STATUS: Draft

Solving Polynomial Equations (23)

Signs and a general solution to polynomial equations

Ref: Polygonal Dissections and Reversions of Series, Alison Schuetz, Gwyneth Whieldon

Observe This paper also examines Lagrange's inversion formula for series

ObserveRecall the conjecture in a previous notebook regarding solutions to a general cubic, $ c_0 + c_1x + c_2x^2 + c_3x^3 $, which can also be regarded as a general formula for the number of subdivisions of a roofed polygon into polygons.

Let $c_0, c_1, c_2, \ldots$ be unknown types

Let $P1$ be an a solution to a general cubic to a limited number of terms.

Observe: All terms of $P1$ have a power of $c_1$ in the denominator, and powers of $c_0, c_2$ and $c_3$ in the numerator.

Observe: The sign of each term in $P1$ appears to depend on the parity of the power of $c_3$ (where even parity denotes a negative signs).

Observe: The terms of $P1$ are balanced, having total degree 0. This suggests that the solution should not depend on a uniform rescaling of all the coefficients.

Observe: All terms in $P1$ have a total index degree of -1 and each term has the form:

$$ C(m, m_3)\equiv(-1)^{n + 1} \frac{(2m + 3 n)!}{(1 + m + 2 n)!m!n!} \frac{c_0^{1 + m + 2n} c_2^{m} c_3^{n} }{c_1^{2 m + 3 n + 1}} $$

Observe: There appears to be a relationship between the power of $c_3$ and the parity that appears in each term.

Observe: Recall that when multisets of BiTri subdivisions were considered, a generating frunction was found for $F$ which has the form:

$$ F = 1 + tF^2 + qF^3 \text{ or } 0 = 1 - F + tF^2 + qF^3 $$

Observe: Consider that $0 = 1 - F + tF^2 + qF^3$ is similar to the general cubic, $ c_0 + c_1x + c_2x^2 + c_3x^3 $, except for the appearance of the negative sign.

Observe: The relationship between the sign of each term appears to depends on $n$. Note that $n$ appears as not only as a power of $c_3$, but also in the context of $2n$ with $c_0$. In this latter context, as $2n$ will always produce an even value, it will not contribute to the determination of parity.

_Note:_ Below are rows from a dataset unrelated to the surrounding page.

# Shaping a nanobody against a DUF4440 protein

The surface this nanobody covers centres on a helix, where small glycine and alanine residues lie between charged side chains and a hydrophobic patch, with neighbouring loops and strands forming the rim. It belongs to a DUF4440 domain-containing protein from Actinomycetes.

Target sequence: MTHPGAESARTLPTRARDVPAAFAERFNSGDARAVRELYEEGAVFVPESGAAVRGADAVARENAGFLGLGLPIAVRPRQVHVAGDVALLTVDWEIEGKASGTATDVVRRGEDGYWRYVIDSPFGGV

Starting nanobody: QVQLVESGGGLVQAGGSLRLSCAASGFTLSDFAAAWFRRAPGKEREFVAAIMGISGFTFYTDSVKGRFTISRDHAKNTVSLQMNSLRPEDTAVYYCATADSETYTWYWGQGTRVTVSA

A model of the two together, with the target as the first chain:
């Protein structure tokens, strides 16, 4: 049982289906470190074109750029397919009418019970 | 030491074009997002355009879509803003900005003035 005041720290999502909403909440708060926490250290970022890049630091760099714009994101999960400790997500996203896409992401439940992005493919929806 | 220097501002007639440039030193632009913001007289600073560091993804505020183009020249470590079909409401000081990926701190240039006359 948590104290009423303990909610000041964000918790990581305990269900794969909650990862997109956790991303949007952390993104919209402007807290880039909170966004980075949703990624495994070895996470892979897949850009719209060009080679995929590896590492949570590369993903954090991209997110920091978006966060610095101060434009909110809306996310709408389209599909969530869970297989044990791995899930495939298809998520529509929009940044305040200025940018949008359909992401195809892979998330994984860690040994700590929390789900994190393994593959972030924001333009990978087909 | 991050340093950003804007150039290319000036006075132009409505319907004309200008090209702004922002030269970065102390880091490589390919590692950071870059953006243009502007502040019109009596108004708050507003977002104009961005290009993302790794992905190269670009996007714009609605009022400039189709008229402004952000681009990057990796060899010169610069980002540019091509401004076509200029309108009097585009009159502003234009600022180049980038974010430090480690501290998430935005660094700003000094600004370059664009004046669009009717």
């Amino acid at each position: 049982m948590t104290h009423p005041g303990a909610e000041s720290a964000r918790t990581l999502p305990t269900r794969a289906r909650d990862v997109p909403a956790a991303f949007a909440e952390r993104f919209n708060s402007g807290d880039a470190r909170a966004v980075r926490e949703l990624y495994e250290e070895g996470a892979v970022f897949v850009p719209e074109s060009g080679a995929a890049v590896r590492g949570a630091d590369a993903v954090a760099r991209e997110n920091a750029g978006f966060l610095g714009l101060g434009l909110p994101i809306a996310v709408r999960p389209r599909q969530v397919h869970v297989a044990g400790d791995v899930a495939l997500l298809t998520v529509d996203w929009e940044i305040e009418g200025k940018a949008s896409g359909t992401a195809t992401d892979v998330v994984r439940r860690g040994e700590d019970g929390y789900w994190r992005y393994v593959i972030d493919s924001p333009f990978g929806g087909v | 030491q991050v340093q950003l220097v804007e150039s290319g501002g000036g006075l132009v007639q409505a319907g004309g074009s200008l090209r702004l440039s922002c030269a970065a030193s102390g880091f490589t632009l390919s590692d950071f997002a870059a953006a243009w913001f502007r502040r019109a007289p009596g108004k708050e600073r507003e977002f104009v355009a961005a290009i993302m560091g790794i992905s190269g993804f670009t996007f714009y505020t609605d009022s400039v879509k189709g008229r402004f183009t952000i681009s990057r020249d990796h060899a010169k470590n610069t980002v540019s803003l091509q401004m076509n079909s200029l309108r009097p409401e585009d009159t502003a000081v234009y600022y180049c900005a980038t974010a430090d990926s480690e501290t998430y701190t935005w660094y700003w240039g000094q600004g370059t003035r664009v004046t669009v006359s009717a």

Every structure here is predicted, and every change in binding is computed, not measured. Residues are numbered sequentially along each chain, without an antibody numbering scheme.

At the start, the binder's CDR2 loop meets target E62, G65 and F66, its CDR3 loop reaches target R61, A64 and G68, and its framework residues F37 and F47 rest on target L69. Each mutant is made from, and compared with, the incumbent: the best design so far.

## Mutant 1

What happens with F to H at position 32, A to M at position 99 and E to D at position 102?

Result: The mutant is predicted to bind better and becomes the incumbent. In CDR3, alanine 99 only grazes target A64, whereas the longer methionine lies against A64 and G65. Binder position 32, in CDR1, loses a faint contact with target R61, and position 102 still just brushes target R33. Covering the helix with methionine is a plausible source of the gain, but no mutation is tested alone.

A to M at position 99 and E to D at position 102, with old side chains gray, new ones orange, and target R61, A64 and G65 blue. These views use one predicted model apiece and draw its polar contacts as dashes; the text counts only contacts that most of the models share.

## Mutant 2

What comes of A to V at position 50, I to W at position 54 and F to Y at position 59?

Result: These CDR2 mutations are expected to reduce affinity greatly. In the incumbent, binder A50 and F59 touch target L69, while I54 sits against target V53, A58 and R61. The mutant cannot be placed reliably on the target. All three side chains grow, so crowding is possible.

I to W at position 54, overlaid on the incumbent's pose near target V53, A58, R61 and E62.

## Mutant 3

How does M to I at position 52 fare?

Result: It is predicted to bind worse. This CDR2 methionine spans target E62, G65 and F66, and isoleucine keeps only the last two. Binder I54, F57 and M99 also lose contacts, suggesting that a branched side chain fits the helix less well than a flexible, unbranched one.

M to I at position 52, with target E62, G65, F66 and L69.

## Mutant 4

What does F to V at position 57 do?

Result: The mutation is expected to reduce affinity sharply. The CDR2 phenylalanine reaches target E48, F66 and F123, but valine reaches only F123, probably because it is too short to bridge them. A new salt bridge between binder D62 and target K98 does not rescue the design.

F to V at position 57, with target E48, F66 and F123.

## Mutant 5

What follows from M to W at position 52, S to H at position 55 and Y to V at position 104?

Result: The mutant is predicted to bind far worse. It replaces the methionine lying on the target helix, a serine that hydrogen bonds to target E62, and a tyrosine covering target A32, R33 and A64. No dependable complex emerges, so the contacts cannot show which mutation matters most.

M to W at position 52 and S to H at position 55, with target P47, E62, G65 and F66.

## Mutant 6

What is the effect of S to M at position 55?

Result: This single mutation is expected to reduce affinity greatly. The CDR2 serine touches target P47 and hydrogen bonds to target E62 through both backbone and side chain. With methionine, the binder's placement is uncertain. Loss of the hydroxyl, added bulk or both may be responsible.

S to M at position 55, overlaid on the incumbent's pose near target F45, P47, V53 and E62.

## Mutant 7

Observe: The value of $3n$ acts the same way as $n$ does when it determines parity, and this suggests that parity may not depends on $c_3$ as previously assumed, and that there may be a more fundamental version of the general cubic.

Observe: This suggests that it is not the pwer of $c_3$ that determines the sign of each term, but rather the power of $c_1$, given by the multiset formula from a BiTri rootfied polygon.

Observe: If $c_1$ is replaced with $-c_1$ in the general cubic equation, the sign dissapears from the formula

Observe: This leads to the following (updated) theorem.

Theorem

A solution to $c_0 - c_1x + c_2x^2 + c_3x^3 = 0$ is given by

$$x = \Sigma_{m = 0}^+ \Sigma_{n = 0}^+ \frac{(2m + 3 n)!}{(1 + m + 2 n)!m!n!} \frac{c_0^{1 + m + 2n} c_2^{m} c_3^{n} }{c_1^{2 m + 3 n + 1}} $$

Observe: This suggests that $c_3$ is not the critical variable for determining parity.

Observe: This simplification of the formula suggests that the formula could be generalised to higher degrees as all degrees will contain $c_1$

Observe: A general formula for a quadratic may be given by:

A solution to $c_0 - c_1x + c_2x^2 + c_3x^3 + c_4x^4 = 0$ is given by

$$x = \Sigma_{m = 0}^+ \Sigma_{n = 0}^+ \Sigma_{p = 0}^+ \frac{(2m + 3n + 4p)!}{(1 + m + 2n + 3p)!m!n!p!} \frac{c_0^{1 + m + 2n + 3p} c_2^{m} c_3^{n} c_4^{p} }{c_1^{4p + 2m + 3n + 1}} $$

Observe: This could be generalised to a quintic and higher degrees.